It’s some 20 years since Vic Gillings sadly died of a massive heart attack at a comparatively young age. He had a pretty unique personality, along with a dry sense of humour and became a friend from way back when I first started the Surrey/Middlesex region of the British Carp Study Group in the early 1970s. A heating and ventilation engineer by trade, at the time he lived very close to Heathrow Airport and on a couple of occasions I went to his home and remember seeing triple-glazed windows for the first time, which aided in keeping the aircraft noise to a minimum.
Make no mistake, Vic was a dedicated big fish angler, who was just as happy catching huge pike and catfish as well as massive carp and, along, with his fishing mates, Terry Polycut, Dick Gayner, Bob Burchett, Ray Kemp, Alan Hawkins, Dennis Smale, Dave Ball, Mike Starkey, Richard Lloyd and others, enjoyed years of catching big fish.
Vic once fished next door to me when I managed to land my first winter double on trout pellet paste from the Tarn Pond at Cutt Mill in Surrey around 1973 – in typical Vic-style he announced, “Well you’re off the mark, now I want one!”
The 1970s saw Vic as a really keen carp angler and he captured his first 20-pounder from the Tarn Pond in the mid-70s. Then in 1979 he really hit the headlines with the third largest carp reported that year – a monster of 37lb 12oz captured from the famous Ashlea Pool.
At Ashlea on opening day Vic took a couple of rods over to an island as carp could be seen swimming past on their way to cruise around the shallows. Taking the minimum of tackle, once in position he scattered out some floater cake. His first cast was to a small hole in the weed where earlier he’d seen some disturbance. His second piece of floater cake was positioned on the far edge of a channel through which the fish frequently swam. As the carp continued to swim around in the lily-covered shallows he settled into the swim. Suddenly one of the pieces of floater cake was taken and on initial contact he thought it was maybe a smaller fish. At this point Kevin Maddocks, who’d witnessed events, asked if it was a big one, so Vic applied some pressure in an attempt to have a look. This manoeuvre succeeded and a huge back broke surface. He reached for the net but found to his horror it was firmly fixed to a hawthorn bush.

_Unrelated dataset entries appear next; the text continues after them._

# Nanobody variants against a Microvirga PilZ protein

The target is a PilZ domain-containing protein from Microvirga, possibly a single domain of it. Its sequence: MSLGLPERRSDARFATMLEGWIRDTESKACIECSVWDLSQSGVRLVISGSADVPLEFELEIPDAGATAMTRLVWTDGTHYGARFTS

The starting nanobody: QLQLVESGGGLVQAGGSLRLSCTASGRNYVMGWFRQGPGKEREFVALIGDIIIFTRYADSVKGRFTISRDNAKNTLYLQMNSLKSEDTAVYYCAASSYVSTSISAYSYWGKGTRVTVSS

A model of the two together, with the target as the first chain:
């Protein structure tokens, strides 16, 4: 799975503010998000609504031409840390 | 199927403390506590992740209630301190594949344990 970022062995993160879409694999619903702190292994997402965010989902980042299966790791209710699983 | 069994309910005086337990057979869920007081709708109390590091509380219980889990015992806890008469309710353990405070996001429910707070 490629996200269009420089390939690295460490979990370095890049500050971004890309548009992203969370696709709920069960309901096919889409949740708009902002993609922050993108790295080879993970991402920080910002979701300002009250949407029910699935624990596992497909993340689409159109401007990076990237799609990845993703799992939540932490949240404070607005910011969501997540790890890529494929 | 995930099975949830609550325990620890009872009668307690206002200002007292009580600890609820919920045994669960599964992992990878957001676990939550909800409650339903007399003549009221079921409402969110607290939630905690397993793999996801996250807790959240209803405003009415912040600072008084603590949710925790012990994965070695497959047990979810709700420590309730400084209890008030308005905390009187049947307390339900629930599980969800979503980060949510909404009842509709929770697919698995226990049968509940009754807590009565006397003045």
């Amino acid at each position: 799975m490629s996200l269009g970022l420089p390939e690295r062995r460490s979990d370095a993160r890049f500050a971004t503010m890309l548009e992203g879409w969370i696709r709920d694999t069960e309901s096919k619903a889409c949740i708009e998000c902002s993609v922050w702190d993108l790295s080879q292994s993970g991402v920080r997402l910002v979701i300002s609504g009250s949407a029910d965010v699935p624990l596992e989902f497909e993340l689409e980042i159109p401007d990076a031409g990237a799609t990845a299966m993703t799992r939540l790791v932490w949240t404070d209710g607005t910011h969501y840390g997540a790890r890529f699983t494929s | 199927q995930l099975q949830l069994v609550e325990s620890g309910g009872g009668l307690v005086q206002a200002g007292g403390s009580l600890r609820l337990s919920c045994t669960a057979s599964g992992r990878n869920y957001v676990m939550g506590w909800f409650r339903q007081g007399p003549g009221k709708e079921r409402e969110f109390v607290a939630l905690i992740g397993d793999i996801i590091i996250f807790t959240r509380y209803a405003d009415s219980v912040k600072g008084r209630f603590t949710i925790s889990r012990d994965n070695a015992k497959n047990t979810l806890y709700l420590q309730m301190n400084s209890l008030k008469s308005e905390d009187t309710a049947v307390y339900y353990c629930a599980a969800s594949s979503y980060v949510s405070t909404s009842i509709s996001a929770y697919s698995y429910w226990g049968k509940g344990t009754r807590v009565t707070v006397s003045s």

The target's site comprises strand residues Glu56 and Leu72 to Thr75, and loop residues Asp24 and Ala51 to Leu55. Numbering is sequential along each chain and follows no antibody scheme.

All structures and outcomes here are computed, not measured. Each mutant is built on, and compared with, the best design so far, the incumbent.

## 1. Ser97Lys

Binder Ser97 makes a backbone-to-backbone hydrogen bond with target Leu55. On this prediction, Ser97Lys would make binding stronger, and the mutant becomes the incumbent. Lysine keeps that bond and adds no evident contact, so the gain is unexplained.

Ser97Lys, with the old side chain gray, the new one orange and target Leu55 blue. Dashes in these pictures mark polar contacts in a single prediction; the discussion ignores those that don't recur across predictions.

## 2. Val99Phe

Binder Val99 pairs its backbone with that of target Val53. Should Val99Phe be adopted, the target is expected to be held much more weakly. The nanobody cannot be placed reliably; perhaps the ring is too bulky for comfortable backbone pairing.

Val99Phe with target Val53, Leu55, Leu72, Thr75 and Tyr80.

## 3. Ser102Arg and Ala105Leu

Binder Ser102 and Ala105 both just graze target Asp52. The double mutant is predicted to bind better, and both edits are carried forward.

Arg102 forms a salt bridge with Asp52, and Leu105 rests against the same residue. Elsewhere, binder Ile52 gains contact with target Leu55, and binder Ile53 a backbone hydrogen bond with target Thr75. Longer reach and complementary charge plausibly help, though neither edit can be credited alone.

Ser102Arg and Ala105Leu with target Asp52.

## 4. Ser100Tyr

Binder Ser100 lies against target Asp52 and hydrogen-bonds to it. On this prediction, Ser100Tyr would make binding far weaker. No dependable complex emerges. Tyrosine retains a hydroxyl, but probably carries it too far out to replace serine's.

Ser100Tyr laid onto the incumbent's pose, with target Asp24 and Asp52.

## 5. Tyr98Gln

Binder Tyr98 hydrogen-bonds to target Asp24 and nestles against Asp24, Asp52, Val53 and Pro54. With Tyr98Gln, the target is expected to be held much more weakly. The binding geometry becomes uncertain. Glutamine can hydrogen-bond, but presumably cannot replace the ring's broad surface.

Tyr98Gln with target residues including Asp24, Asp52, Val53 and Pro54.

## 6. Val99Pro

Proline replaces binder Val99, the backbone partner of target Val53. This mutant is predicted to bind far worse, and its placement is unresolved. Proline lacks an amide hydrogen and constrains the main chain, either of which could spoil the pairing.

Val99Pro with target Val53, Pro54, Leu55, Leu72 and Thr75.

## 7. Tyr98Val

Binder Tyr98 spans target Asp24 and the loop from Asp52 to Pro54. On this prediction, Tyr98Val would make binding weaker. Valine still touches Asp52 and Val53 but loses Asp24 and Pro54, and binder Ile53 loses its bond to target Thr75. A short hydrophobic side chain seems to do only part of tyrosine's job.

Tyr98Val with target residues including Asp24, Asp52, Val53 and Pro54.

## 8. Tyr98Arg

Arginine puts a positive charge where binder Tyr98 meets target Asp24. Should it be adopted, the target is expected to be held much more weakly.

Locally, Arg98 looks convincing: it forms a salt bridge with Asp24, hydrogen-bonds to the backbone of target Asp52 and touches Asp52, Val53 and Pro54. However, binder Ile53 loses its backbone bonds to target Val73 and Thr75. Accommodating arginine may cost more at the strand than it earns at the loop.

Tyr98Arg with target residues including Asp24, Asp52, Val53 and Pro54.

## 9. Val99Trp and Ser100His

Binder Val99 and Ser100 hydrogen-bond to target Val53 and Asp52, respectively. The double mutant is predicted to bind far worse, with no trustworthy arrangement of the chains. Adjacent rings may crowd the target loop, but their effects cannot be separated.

Vic shouted out for help and a fellow syndicate member Geoff Booth answered.
Meanwhile the net had pulled free and Vic tried to net the fish – at this point he realised it was a fish called Lucky. Then Geoff arrived and picked up the net as triumphantly Vic guided the fish into it. Once the leather was unhooked and safely in the folded landing net, the pair made a perilous journey along a narrow plank walkway back to dry land to weigh and photograph the beast. Even better, Kevin Maddocks had with him a 16mm cine film camera and managed to record most of the battle, netting, and subsequent weighing. The footage lasts to this very day.
Vic was a Leisure Sport Angling bailiff at a number of venues including Longfield (Fox Pool) and Horton. I remember the odd time in the late 1980s when we would both be creeping around after the Longfield fish, and once Vic and I watched as The Koi (a mirror of over 30lb) sidled up to my hookbait that was positioned on a marginal concrete ledge to the left of the Ruins swim. It came in facing directly at us as we sat hidden in the bushes. It took the hookbait, I yanked the rod back and the bait just trundled out of its mouth and ended up 6-inches closer to the bank, whereupon The Koi took it again! I heaved the rod back once more, and yet again the bait just ‘fell’ out of its mouth. The pair of us needed a drink after that.
Vic, along with many others, had a desire to catch a carp called Shoulders, and though it didn’t happen at Longfield, Vic caught up with the fish later when it lived in Horton.
At his funeral I remember seeing a large beautiful floral work of art (from Leisure Sport Angling), depicting a fish leaping out of the water. You could see it represented a carp with the water portrayed by a bed of blue flowers… There wasn’t a dry eye in the house.